Tuesday, December 1, 2009

Good and Nice

In my ENG 111 sections this week, we discussed religion, values, and philosophy.  My main intention was to get students to think about and express their concepts of goodness in more detailed, positive, and concrete ways.

Talk of God dominated the first half of this morning's discussion, with one student, an intelligent and informed Catholic, respectfully questioning my atheism, which, I was quick to point out, is based on decades of belief followed by desperate attempts to believe (on the presumption that belief is necessary) and which was not at all a sudden or momentous conversion, only a gradual realization that I already had stopped believing and, frankly, lost any sense of a need for belief.  I respect religion, mainly because I remember what it's like to be religious, though now, frankly, it is difficult for me to admire religion, "respect" being for me a courteous deference, rather than a delighted or awed delight (i.e. "admiration").

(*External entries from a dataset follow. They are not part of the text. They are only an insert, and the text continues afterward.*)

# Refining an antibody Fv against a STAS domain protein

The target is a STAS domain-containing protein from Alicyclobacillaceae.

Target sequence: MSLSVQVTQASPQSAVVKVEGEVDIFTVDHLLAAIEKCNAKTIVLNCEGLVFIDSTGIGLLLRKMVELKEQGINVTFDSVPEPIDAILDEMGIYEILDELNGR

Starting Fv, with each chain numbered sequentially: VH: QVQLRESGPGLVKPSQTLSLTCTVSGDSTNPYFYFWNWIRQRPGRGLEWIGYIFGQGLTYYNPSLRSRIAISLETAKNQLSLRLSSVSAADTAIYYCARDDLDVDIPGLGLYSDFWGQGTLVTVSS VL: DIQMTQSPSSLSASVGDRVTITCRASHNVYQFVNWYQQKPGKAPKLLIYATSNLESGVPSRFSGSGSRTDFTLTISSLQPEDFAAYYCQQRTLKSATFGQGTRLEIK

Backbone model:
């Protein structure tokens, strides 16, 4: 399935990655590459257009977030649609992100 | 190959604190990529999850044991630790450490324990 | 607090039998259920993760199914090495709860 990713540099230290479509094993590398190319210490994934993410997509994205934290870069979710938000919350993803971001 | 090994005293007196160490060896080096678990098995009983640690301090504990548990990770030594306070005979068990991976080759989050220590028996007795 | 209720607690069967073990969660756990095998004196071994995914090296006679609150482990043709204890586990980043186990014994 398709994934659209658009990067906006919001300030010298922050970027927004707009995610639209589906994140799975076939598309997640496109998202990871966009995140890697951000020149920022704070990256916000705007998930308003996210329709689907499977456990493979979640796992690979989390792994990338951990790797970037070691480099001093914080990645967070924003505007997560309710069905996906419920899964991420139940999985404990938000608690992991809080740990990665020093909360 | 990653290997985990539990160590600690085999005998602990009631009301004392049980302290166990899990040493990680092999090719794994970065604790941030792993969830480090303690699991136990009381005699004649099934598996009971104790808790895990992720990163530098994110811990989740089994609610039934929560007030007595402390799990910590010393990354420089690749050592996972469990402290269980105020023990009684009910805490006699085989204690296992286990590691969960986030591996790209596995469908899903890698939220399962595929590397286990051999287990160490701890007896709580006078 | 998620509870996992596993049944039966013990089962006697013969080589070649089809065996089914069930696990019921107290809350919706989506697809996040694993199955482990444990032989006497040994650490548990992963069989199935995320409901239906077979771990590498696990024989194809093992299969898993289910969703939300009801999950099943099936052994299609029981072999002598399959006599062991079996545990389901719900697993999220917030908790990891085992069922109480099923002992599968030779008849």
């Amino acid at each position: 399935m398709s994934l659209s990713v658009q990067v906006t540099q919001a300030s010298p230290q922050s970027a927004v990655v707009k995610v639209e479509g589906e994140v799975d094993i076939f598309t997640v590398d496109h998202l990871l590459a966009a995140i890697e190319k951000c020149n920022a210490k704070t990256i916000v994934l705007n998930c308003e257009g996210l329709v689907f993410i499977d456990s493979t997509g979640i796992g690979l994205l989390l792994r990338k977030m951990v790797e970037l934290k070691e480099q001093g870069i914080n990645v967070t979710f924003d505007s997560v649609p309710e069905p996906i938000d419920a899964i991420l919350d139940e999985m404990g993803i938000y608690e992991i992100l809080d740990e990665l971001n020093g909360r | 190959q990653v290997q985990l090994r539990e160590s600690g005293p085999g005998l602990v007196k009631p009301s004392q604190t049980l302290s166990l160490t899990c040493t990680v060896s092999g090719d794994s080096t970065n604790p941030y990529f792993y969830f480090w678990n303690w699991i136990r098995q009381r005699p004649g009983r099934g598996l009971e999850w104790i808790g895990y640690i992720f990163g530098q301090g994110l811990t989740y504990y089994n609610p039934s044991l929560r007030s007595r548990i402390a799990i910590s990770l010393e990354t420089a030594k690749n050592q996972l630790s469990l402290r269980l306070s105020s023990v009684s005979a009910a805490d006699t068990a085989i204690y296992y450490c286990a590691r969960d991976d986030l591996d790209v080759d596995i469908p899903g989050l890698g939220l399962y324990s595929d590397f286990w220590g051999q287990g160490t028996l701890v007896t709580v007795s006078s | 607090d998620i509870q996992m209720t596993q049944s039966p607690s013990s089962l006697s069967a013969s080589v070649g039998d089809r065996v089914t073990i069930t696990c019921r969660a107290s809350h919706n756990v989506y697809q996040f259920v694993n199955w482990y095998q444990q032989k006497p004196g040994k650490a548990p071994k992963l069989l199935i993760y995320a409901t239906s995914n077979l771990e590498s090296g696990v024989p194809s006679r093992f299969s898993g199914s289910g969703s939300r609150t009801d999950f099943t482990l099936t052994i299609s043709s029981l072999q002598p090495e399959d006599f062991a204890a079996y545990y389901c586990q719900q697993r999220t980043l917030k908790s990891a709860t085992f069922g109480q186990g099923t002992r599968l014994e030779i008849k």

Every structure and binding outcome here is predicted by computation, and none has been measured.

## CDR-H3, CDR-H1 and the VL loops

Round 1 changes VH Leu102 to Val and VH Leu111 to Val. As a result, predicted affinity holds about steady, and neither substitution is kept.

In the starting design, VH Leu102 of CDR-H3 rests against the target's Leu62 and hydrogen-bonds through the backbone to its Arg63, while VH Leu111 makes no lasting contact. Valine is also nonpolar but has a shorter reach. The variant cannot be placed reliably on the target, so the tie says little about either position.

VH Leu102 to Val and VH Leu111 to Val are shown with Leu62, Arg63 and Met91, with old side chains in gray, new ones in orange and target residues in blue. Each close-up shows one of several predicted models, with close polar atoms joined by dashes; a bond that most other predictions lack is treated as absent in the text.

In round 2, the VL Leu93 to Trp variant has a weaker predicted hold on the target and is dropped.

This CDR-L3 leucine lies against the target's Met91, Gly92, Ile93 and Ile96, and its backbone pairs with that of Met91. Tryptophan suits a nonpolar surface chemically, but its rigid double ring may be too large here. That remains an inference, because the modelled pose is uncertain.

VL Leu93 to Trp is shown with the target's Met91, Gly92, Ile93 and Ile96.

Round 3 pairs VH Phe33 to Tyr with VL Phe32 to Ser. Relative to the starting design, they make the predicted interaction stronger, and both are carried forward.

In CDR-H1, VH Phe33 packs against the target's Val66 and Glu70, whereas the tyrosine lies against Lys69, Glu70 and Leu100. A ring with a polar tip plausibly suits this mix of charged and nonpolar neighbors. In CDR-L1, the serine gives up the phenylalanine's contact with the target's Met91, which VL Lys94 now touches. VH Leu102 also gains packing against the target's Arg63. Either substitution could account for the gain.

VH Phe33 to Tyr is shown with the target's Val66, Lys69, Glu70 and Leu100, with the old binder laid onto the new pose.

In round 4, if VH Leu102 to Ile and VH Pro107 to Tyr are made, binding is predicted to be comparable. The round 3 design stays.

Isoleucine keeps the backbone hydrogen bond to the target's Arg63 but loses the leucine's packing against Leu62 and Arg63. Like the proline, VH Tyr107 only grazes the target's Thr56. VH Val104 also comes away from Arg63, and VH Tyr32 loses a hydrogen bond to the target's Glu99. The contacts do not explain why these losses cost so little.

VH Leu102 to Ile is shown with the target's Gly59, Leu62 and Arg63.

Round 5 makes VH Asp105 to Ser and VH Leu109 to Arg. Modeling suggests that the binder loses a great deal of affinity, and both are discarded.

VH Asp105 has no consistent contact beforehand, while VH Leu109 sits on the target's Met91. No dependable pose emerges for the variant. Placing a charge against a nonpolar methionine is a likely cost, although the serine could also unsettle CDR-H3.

Rather than let the class devolve into a seminar in my philosophy of life, I asked the students to distinguish "being good" from "being nice."  Almost all of them said they detected a difference in meaning between the two.  Only one student felt that niceness was superior to goodness, on the basis that, as he explained it, niceness is sincere and goodness may be hypocritical.  The rest felt that goodness is superior to niceness, as I feel, as well.

Nice is the state of being pleasant and inoffensive, not at all a bad thing in itself, but good is the state of seeking some positive end, a stance that requires character and usually a certain element of risk, which has the potential (a great potential) of being unpleasant and offensive to others.  A "nice" person may, in fact, avoid doing "good" on the basis that goodness may cause rifts or misunderstanding.  In my opinion, being nice usually entails some level of self-serving, a form of etiquette that deliberately deflects criticism or the possibility of disapproval.  Of course, one can temper goodness with niceness, in an effort to do what is right in a way that minimizes offense to others, but personally I value being good much more than being nice.

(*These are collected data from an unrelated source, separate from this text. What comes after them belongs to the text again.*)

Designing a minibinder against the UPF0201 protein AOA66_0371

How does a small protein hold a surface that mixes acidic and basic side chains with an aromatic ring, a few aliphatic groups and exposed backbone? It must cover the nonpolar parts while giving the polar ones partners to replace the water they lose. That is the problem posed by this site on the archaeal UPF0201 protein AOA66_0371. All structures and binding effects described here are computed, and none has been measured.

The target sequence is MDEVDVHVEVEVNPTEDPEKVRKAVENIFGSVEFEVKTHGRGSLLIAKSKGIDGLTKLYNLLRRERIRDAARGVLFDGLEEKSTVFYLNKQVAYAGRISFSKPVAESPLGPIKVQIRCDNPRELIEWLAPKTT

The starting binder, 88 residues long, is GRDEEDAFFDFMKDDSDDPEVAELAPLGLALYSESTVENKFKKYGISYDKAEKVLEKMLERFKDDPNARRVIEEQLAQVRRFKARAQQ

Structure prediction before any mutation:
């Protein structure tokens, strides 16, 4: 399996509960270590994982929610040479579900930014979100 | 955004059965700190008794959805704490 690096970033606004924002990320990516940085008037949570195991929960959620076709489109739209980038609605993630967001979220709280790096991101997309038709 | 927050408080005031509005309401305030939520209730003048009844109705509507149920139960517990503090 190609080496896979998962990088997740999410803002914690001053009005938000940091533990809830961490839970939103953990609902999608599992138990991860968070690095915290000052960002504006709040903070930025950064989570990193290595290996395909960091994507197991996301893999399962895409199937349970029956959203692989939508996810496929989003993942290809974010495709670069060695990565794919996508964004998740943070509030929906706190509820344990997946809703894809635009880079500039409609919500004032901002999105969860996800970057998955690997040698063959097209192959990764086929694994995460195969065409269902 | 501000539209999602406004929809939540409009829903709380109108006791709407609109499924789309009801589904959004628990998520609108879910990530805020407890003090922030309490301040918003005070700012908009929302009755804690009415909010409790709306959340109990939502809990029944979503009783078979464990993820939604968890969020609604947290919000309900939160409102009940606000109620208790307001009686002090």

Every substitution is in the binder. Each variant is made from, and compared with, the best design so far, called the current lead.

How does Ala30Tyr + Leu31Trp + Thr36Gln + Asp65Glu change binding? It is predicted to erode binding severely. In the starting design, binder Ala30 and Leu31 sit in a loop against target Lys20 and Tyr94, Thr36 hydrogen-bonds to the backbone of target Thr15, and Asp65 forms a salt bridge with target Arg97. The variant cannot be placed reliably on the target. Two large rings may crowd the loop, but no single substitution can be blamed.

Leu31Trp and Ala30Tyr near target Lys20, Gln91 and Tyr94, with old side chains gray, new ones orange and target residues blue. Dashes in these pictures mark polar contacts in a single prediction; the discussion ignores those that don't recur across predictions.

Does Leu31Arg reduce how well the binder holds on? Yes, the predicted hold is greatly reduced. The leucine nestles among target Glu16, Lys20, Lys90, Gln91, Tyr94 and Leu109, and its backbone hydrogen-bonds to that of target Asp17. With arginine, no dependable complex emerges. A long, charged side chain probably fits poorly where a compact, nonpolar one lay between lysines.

President Obama is nice, whereas I had hopes that he would be good.  I have adjusted my hopes that he would be the best President of my lifetime to a conviction that he is undoubtedly the nicest President, somewhat to his discredit.

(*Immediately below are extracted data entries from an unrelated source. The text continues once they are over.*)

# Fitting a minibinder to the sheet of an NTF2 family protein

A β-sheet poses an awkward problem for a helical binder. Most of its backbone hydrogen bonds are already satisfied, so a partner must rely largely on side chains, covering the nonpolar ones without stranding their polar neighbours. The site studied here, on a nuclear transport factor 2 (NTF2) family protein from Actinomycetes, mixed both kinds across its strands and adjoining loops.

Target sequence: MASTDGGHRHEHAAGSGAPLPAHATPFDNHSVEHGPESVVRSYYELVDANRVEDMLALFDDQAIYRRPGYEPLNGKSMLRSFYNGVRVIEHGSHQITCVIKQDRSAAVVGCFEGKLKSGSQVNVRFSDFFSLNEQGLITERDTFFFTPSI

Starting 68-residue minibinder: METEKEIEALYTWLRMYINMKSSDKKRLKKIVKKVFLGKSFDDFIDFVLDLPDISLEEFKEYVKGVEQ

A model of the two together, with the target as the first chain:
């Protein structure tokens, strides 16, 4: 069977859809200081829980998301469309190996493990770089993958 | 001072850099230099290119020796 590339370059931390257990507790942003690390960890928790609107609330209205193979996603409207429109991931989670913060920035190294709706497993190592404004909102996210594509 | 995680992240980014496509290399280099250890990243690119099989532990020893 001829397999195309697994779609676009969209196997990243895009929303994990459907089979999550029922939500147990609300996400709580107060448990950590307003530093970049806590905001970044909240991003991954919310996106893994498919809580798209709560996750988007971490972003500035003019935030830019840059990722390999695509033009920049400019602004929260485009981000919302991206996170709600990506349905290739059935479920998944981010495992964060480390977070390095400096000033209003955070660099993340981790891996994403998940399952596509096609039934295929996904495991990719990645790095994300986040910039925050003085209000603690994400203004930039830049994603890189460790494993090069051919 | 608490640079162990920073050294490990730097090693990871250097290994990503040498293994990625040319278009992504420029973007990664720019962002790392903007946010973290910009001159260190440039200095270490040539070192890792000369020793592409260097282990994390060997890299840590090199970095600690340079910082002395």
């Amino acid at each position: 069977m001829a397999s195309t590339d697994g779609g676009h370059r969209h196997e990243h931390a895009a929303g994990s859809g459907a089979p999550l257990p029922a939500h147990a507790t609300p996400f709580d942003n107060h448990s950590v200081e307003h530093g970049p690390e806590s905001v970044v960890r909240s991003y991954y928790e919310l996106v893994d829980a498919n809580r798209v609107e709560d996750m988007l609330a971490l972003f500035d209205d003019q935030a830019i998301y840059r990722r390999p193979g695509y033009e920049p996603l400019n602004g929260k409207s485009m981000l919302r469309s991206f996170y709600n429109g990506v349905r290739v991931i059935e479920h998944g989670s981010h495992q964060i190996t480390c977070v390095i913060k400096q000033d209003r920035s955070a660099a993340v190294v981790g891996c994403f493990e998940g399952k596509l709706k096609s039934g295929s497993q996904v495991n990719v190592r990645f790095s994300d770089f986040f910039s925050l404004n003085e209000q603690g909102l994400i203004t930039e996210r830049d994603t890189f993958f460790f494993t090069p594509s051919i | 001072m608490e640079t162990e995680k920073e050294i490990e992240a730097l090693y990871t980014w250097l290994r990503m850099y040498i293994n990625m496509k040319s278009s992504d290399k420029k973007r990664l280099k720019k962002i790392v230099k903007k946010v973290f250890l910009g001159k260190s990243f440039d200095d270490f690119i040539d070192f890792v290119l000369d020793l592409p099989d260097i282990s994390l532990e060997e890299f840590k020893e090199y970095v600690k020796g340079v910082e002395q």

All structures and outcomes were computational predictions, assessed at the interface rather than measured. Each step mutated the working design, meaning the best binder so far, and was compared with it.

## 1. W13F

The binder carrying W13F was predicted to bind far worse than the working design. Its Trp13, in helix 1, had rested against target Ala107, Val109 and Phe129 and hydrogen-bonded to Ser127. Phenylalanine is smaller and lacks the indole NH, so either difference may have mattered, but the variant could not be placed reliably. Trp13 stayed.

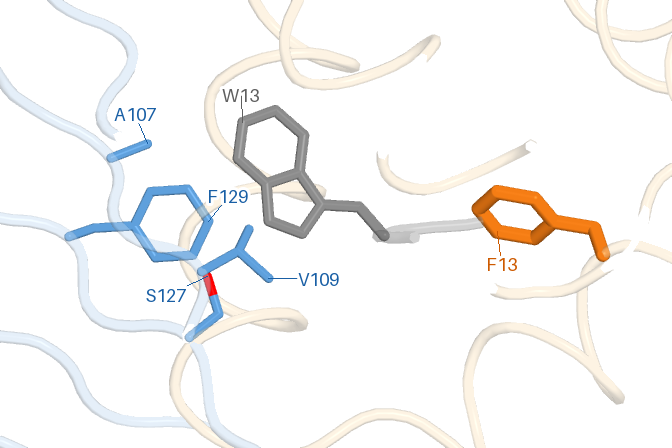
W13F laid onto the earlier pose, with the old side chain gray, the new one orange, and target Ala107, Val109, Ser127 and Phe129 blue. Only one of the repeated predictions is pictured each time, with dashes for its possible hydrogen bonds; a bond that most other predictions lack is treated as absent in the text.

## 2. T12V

Most students defined goodness as putting others' needs ahead of one's own.  Different ones expressed pretty much the same idea in a variety of ways.  I have no problem with the definition per se, though I pointed out that defining goodness as "selflessness," as a couple of them put it, could be problematic to a Christian value system, since God, who is widely believed to be "good," is anything but selfless, demanding worship, obedience, unconditional surrender, and sacrifice (though, admittedly, these may not exactly be needs).  In fact, according to many pastors' interpretation of the Genesis story, the creation of man is solely due to God's desire to be worshipped.  "Fear and trembling" is how he prefers humans to respond to a sense of his presence.  This is hardly selflessness.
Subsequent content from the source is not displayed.